Supplied data >>
+ + + + +

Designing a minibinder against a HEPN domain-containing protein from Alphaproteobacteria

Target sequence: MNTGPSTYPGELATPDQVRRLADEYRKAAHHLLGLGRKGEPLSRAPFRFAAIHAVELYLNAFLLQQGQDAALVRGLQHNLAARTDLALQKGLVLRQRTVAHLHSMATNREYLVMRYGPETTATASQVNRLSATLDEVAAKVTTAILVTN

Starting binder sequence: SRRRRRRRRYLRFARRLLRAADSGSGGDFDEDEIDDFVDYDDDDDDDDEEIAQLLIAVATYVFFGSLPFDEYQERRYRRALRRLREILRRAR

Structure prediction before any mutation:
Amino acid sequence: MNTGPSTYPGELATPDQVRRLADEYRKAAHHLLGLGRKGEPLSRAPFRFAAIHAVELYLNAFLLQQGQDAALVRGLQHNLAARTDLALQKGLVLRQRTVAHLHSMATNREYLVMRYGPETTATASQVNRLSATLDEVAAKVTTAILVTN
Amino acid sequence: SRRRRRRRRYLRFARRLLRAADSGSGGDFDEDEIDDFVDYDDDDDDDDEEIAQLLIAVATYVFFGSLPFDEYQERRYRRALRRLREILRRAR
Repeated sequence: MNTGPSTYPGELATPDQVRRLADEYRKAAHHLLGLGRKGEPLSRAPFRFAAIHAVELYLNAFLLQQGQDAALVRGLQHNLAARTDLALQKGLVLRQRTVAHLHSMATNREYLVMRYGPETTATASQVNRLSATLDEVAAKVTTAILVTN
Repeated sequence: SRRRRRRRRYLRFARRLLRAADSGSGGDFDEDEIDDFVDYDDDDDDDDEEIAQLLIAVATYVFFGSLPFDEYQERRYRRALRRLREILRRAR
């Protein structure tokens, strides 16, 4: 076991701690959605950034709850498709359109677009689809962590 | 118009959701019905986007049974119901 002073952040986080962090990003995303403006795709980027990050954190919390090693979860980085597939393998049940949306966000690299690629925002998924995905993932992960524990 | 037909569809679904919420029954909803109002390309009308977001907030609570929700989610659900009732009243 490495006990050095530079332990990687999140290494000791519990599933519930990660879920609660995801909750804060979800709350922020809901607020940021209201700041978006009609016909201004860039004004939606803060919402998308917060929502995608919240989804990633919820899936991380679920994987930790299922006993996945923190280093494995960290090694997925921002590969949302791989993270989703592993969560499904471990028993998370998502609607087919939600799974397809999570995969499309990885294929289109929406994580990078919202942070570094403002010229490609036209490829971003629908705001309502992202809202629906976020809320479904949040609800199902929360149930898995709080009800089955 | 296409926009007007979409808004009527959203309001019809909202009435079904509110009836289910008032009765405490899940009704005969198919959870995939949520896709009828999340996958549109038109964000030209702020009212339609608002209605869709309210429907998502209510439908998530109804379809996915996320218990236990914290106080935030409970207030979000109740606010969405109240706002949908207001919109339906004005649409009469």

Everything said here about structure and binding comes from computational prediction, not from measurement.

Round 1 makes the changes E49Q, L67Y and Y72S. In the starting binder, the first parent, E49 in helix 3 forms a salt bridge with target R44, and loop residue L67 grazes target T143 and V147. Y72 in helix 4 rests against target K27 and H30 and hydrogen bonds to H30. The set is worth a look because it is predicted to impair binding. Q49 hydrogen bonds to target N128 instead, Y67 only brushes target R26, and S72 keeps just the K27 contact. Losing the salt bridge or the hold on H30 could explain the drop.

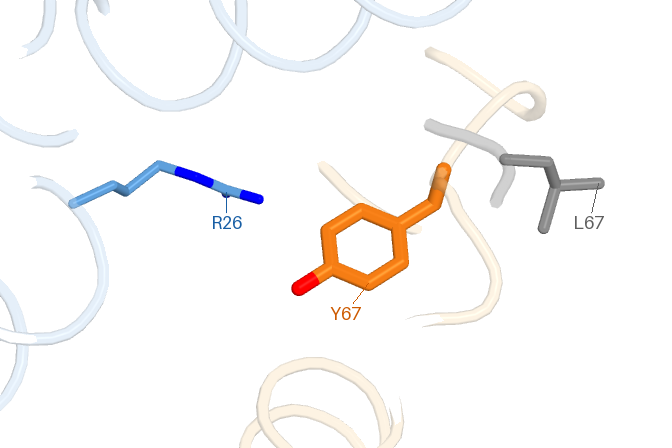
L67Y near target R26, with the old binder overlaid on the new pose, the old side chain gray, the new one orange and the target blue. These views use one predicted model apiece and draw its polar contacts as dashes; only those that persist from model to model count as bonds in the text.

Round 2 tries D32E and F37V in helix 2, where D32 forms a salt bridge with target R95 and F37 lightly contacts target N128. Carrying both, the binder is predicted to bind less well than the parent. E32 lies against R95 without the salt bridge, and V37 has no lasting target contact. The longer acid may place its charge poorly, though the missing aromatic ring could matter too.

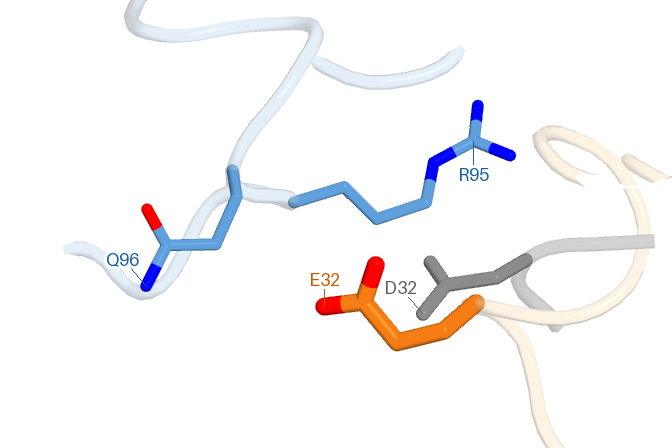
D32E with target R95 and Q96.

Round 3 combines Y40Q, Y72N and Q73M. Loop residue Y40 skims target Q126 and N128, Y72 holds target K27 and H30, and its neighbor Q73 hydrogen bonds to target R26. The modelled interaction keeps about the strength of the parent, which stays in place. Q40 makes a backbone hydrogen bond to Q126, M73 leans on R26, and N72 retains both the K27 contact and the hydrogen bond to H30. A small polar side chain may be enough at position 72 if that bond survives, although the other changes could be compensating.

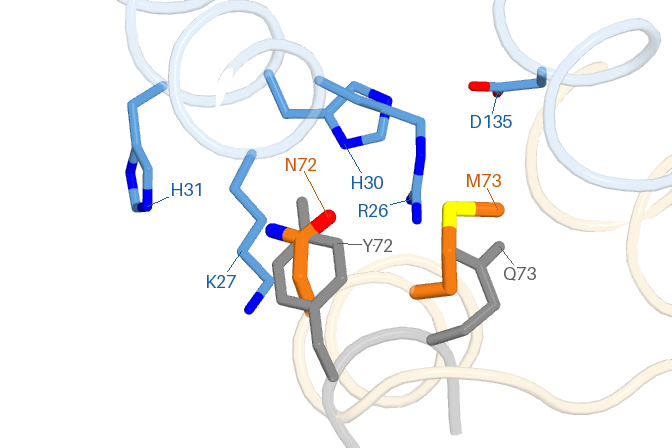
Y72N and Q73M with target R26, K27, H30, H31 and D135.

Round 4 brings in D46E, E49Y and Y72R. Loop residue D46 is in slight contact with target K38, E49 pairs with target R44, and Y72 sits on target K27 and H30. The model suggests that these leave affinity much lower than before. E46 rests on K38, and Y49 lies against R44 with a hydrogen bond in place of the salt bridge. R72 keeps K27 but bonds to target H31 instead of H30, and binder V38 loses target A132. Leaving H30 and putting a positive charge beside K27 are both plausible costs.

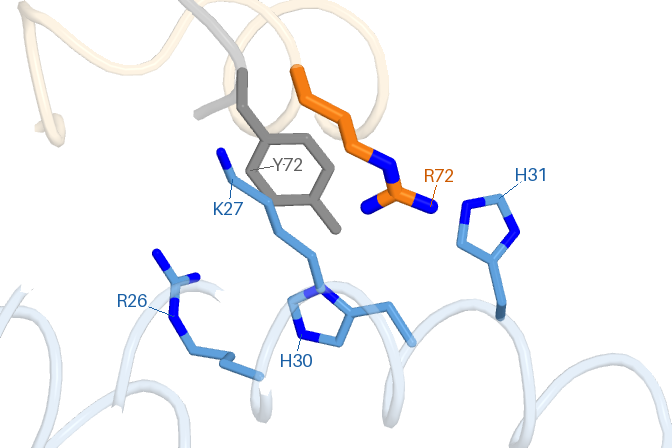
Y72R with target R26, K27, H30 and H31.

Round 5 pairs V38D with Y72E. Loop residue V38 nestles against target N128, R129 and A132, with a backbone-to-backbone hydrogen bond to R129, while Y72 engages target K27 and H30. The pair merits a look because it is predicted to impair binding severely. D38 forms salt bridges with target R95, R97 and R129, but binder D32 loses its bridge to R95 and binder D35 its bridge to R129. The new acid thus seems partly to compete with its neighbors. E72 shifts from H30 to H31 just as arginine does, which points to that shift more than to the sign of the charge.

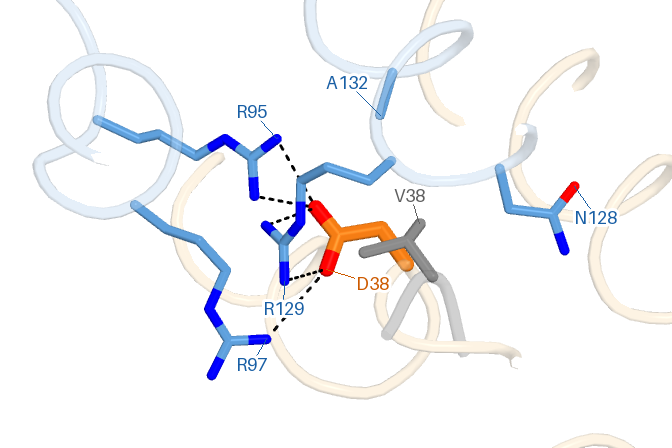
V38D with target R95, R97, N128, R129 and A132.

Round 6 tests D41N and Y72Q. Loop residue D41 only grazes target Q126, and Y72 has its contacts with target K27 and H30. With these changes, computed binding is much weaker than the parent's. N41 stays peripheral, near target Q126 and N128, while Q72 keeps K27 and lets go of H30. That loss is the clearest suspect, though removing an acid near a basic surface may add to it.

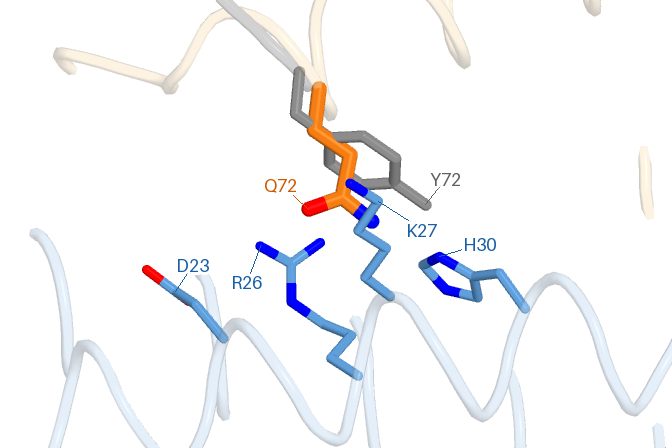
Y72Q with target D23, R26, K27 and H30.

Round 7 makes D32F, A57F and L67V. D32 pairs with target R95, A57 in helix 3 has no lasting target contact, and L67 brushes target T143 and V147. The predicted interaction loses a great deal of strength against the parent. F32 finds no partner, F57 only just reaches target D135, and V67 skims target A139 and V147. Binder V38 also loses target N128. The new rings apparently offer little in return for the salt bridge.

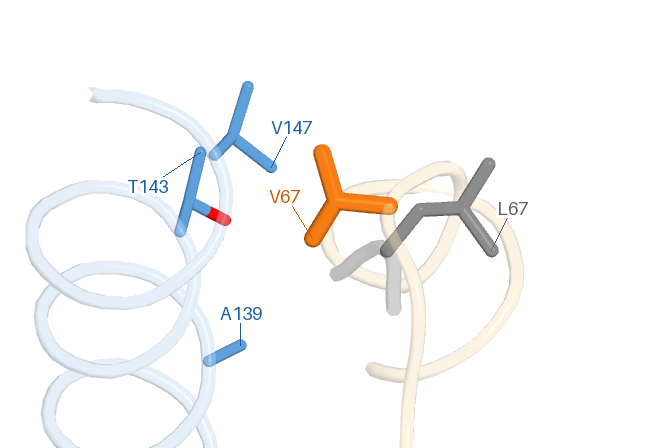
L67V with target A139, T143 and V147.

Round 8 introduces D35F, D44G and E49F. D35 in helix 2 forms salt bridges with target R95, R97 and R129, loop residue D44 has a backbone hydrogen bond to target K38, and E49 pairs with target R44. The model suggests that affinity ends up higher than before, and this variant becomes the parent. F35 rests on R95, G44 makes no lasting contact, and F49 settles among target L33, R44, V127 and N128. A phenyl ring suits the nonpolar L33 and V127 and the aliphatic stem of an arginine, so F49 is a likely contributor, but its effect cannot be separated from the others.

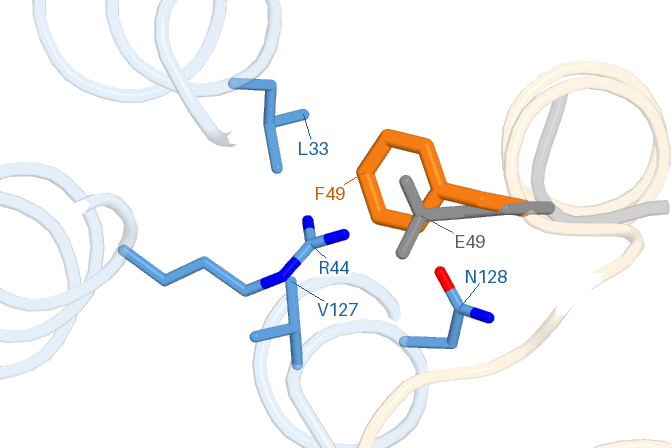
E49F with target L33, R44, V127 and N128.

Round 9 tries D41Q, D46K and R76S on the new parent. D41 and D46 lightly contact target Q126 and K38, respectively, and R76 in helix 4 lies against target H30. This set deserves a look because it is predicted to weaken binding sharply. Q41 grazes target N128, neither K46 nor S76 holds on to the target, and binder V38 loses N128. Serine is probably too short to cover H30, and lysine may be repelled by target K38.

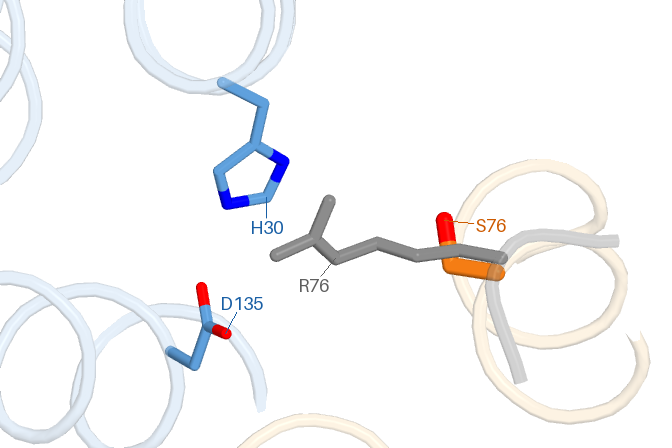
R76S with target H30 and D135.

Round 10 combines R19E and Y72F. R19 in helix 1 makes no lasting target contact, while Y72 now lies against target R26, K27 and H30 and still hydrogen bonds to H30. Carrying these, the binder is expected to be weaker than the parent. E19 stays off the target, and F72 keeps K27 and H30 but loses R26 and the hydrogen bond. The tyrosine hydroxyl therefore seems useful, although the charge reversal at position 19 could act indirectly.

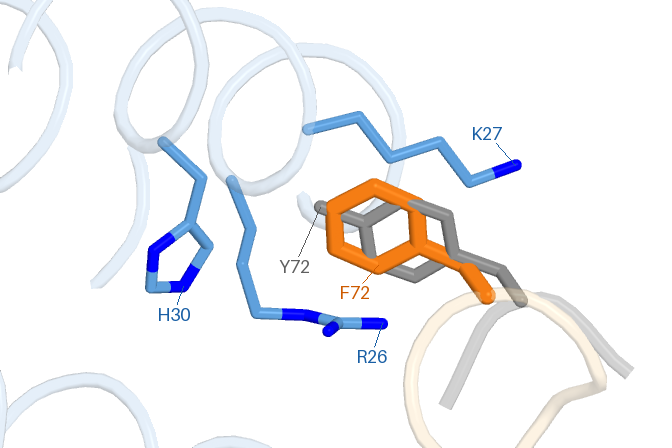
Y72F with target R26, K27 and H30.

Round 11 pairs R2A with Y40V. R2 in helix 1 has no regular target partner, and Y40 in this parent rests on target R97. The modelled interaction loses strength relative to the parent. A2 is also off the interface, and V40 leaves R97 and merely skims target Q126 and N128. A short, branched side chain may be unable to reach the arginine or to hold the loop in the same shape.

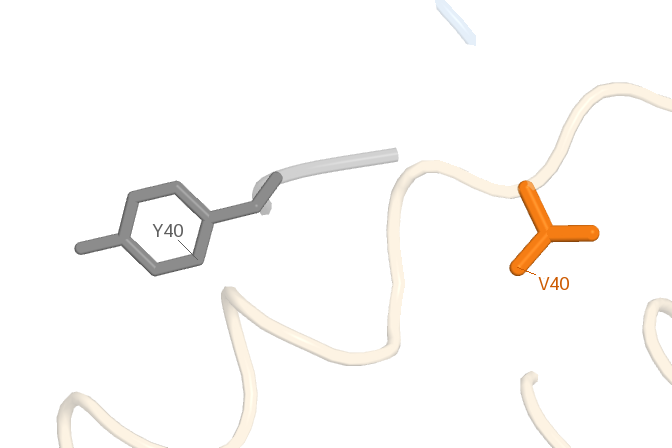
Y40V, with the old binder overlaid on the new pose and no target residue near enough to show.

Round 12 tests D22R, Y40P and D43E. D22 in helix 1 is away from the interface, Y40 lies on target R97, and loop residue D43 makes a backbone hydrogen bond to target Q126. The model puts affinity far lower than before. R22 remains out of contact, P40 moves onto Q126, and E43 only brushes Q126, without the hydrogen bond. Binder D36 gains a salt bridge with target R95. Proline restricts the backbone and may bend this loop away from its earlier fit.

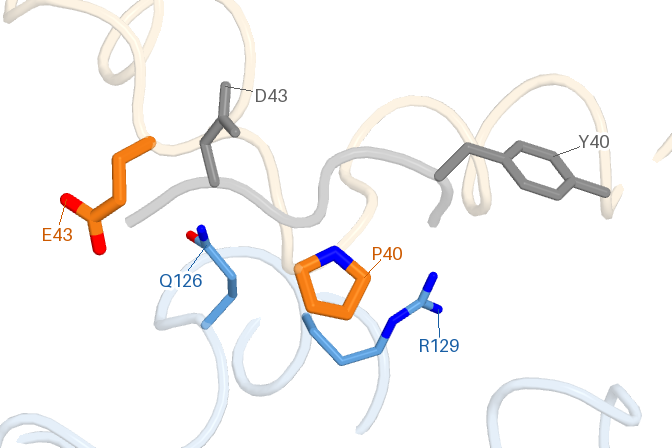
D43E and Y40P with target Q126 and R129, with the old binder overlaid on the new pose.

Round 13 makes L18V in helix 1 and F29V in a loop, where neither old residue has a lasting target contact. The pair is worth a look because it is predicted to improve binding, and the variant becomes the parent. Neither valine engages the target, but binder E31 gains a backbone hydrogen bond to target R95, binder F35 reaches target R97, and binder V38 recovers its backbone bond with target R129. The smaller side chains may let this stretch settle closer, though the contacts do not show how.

+ + + + +

Transcribe, word for word, the stretch of lines in the data above from the one with "Round 8 introduces" through the one with "E49F with target L33, R44, V127 and N128."; omit all pictures.

Round 8 introduces D35F, D44G and E49F. D35 in helix 2 forms salt bridges with target R95, R97 and R129, loop residue D44 has a backbone hydrogen bond to target K38, and E49 pairs with target R44. The model suggests that affinity ends up higher than before, and this variant becomes the parent. F35 rests on R95, G44 makes no lasting contact, and F49 settles among target L33, R44, V127 and N128. A phenyl ring suits the nonpolar L33 and V127 and the aliphatic stem of an arginine, so F49 is a likely contributor, but its effect cannot be separated from the others.

E49F with target L33, R44, V127 and N128.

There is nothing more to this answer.